The redistribution phenomenon is known to complicate the analysis and interpretation of quantification of metabolite levels in postmortem toxicological studies. In our analysis, we found that mephedrone concentrations in cardiac blood were one and a half times higher than in peripheral blood. Such differences can be explained by the appearance of PMR phenomenon, which can be divided into three types: redistribution from drug reservoirs; agonal and cadaveric phenomenon; and biochemical and pharmacological characteristics of analytes. Moreover, the central region of the body may undergo an extended PMR due to the presence of mephedrone in the left and right lung, which is a kind of reservoir of narcotic substances diffusing into body fluids and tissues.
For the brain, mephedrone concentrations of 1596 ng/g were determined, and the distribution of the two mephedrone metabolites in the various samples collected was assessed.
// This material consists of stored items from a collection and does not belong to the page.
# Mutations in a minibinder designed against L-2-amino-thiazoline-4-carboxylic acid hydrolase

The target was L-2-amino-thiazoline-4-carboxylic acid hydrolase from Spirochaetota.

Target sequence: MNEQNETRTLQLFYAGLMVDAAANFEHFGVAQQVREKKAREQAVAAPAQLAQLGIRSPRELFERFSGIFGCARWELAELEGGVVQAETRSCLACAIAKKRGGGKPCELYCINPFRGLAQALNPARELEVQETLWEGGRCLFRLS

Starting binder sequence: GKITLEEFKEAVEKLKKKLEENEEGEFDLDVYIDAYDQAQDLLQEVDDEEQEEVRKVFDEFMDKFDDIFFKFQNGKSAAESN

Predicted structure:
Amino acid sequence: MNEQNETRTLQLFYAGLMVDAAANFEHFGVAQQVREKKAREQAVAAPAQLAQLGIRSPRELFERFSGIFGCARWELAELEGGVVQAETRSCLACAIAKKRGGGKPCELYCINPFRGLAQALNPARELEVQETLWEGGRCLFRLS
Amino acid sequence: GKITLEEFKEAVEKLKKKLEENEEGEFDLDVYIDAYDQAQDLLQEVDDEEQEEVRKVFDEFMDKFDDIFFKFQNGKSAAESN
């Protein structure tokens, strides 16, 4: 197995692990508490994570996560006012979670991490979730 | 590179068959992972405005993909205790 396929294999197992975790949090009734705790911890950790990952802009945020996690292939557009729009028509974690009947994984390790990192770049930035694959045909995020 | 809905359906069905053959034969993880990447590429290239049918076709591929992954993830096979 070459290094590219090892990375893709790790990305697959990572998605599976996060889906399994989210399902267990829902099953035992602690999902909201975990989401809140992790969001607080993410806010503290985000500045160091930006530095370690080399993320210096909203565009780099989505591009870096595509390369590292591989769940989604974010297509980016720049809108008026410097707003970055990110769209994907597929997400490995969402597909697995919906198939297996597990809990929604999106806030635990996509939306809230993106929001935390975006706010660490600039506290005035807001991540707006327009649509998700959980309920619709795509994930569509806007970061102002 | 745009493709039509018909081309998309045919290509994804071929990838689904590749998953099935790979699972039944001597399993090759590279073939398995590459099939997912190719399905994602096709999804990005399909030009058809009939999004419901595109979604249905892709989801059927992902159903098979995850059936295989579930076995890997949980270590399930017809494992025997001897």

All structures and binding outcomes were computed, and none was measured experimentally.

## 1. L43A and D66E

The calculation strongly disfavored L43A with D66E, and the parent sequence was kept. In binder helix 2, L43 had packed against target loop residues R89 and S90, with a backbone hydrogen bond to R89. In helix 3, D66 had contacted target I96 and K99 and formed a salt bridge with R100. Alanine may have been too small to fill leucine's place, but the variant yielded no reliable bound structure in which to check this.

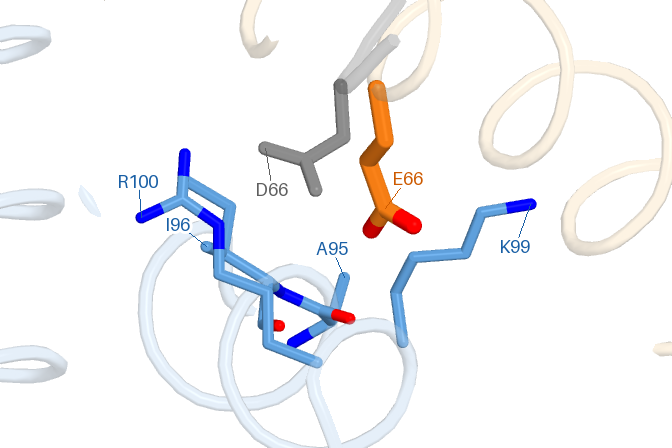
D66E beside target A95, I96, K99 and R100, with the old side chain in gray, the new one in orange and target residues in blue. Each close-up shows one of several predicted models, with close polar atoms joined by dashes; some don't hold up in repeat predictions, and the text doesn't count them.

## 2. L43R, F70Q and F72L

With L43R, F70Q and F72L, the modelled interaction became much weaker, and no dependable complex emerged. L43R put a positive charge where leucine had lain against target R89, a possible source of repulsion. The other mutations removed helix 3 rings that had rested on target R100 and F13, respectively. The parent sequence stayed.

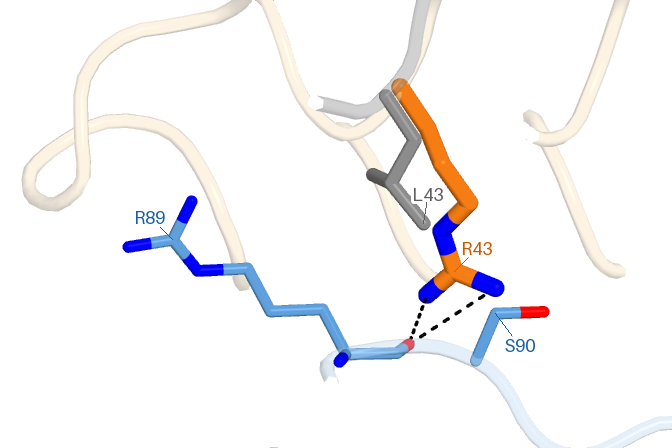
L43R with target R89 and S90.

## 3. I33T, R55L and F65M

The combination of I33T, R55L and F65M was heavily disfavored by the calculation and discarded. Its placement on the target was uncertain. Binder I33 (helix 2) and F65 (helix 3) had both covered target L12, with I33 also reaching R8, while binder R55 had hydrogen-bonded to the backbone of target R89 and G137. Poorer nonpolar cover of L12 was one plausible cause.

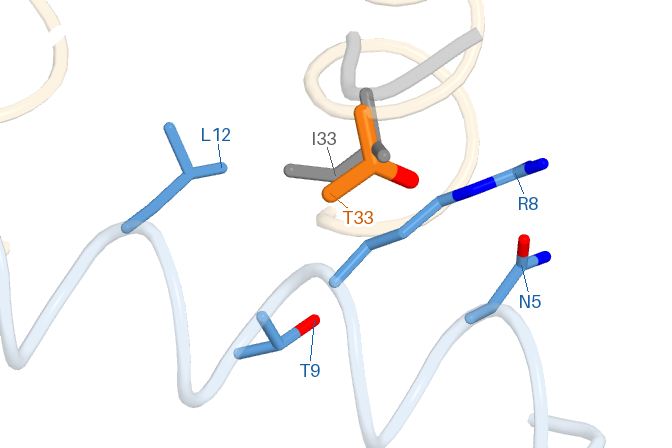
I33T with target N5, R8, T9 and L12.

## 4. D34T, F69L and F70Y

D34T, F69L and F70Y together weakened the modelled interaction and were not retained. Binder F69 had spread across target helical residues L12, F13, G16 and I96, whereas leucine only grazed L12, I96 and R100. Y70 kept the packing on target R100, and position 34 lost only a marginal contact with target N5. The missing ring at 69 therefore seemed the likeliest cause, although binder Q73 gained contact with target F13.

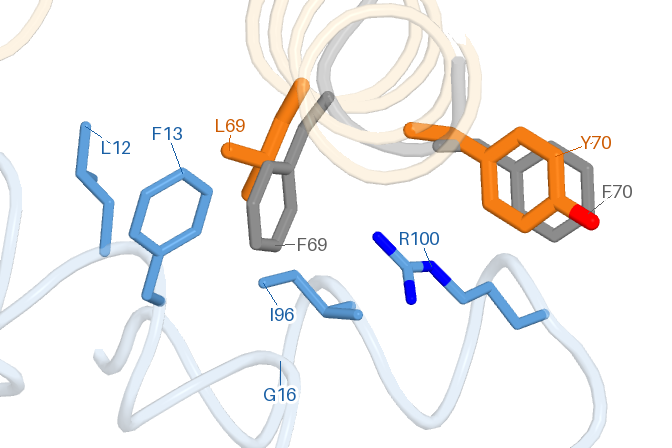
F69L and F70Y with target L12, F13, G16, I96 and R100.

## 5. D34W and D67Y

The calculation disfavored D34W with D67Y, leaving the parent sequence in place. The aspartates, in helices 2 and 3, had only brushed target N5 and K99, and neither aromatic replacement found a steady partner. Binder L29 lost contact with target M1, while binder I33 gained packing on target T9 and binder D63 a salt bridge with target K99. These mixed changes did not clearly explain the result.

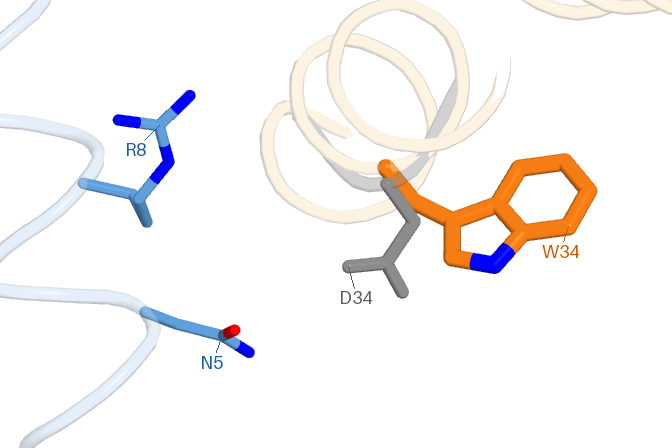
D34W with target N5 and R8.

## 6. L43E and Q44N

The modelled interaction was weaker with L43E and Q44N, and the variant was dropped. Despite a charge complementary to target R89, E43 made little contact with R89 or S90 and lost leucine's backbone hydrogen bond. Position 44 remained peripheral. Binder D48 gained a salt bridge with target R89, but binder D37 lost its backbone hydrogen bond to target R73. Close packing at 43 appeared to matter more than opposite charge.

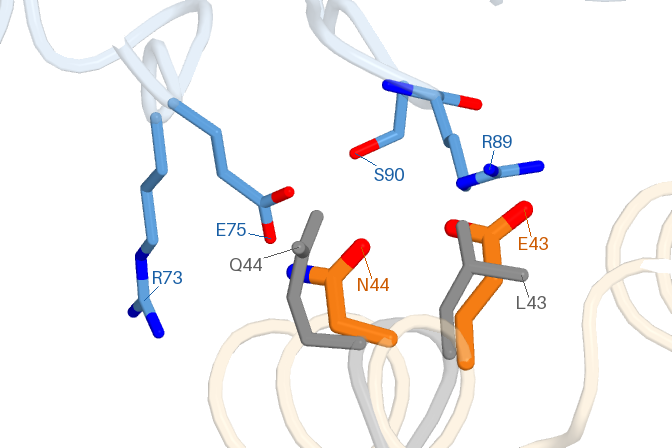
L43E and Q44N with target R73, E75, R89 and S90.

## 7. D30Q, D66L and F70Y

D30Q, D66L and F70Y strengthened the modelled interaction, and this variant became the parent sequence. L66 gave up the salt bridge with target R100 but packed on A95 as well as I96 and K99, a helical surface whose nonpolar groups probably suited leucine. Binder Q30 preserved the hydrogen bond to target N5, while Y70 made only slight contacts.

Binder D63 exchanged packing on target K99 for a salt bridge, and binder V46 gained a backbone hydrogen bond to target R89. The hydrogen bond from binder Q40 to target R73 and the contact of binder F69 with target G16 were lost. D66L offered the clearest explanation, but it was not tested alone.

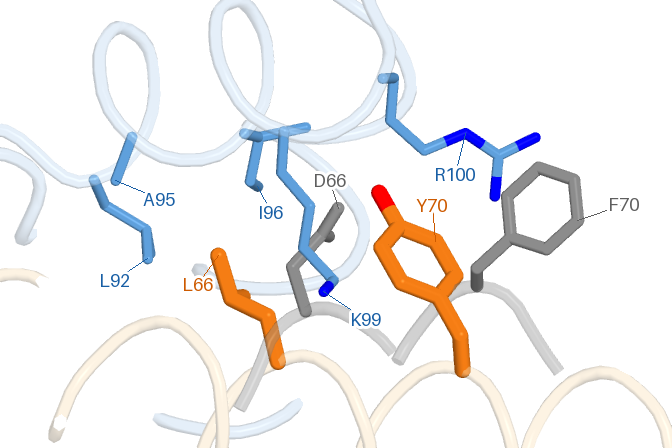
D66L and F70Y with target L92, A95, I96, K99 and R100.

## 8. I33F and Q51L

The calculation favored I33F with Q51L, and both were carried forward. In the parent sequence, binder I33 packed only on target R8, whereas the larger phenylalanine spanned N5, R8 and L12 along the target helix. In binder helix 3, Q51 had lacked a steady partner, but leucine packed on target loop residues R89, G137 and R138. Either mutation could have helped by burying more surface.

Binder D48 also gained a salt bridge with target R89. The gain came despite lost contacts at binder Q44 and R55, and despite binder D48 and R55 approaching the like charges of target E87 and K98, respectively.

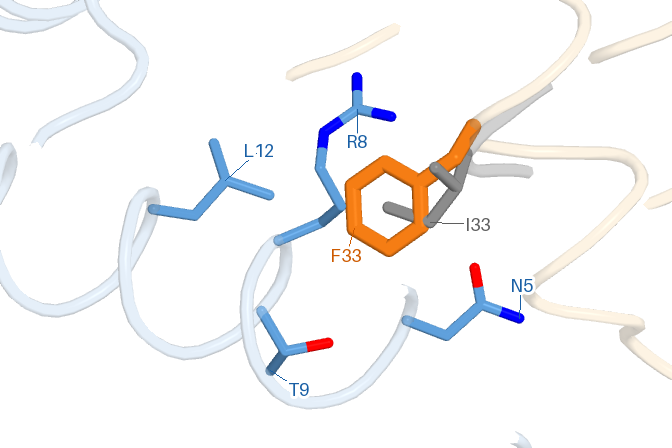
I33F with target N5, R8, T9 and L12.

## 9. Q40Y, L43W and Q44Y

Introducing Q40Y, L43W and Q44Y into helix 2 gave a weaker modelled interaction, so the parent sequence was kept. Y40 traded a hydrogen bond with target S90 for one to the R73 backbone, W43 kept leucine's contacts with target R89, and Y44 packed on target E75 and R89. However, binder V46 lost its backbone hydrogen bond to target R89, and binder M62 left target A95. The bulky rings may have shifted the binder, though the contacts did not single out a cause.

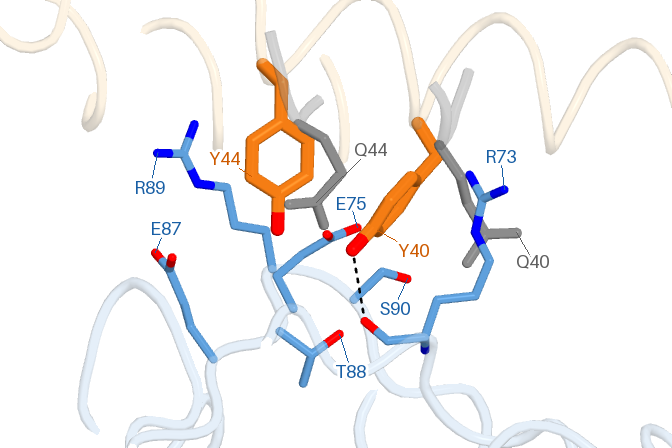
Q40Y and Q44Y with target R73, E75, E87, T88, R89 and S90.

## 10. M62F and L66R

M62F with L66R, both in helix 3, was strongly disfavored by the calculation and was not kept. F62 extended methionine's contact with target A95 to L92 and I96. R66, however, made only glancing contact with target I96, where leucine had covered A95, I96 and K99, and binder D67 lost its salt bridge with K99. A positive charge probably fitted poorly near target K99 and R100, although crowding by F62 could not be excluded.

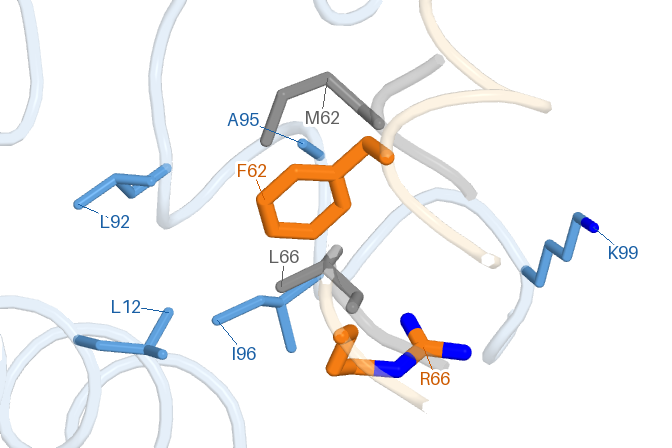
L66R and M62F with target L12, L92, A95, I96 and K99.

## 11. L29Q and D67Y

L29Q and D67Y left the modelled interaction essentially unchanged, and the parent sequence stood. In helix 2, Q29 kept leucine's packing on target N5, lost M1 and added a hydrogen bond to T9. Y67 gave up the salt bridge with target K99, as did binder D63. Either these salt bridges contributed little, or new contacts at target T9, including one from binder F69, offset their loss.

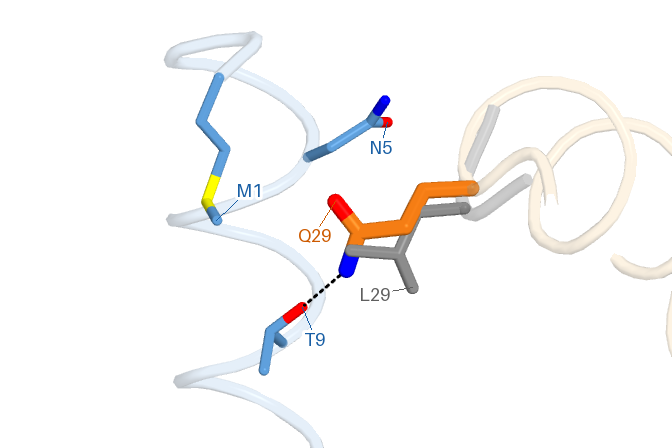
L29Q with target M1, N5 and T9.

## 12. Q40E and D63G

The range of metabolite concentrations ranged from 9.5-740 ng/mL (ng/g) for NORMEP and 15.4-169 ng/mL (ng/g) for DHM. The presence of NORMEP and DHM was confirmed in central and peripheral blood, liver, lung, urine, and kidney. In brain samples, NORMEP was detected at a concentration of 15.6 ng/g, while DHM was absent. None of the listed metabolites was detected in bile, indicating very low tropism to this biological fluid. In spite of this, the C/P blood ratio showed the following results: the concentration in the central blood was 3.17 times higher than in the peripheral blood. Table 3 shows the MEP/NORMEP and MEP/DHM ratios. As shown in Table 3, the mephedrone concentrations were much higher than those of its metabolites, except for DHM in urine and liver with a MEP/DHM ratio of 25.85 and 6.38, respectively.
Conclusion
Given current data, it can be concluded that despite the availability of mephedrone control, the abuse of this substance remains a public health problem. This publication presents a complete validation of a specific sensitive method for the simultaneous qualitative and quantitative identification of mephedrone and its metabolites in postmortem biological fluids and tissues. Metabolite concentration values combined with maternal concentrations greatly aid in the interpretation of the cause of death associated with acute mephedrone intoxication and contribute significantly to the sparse data reported in the international literature.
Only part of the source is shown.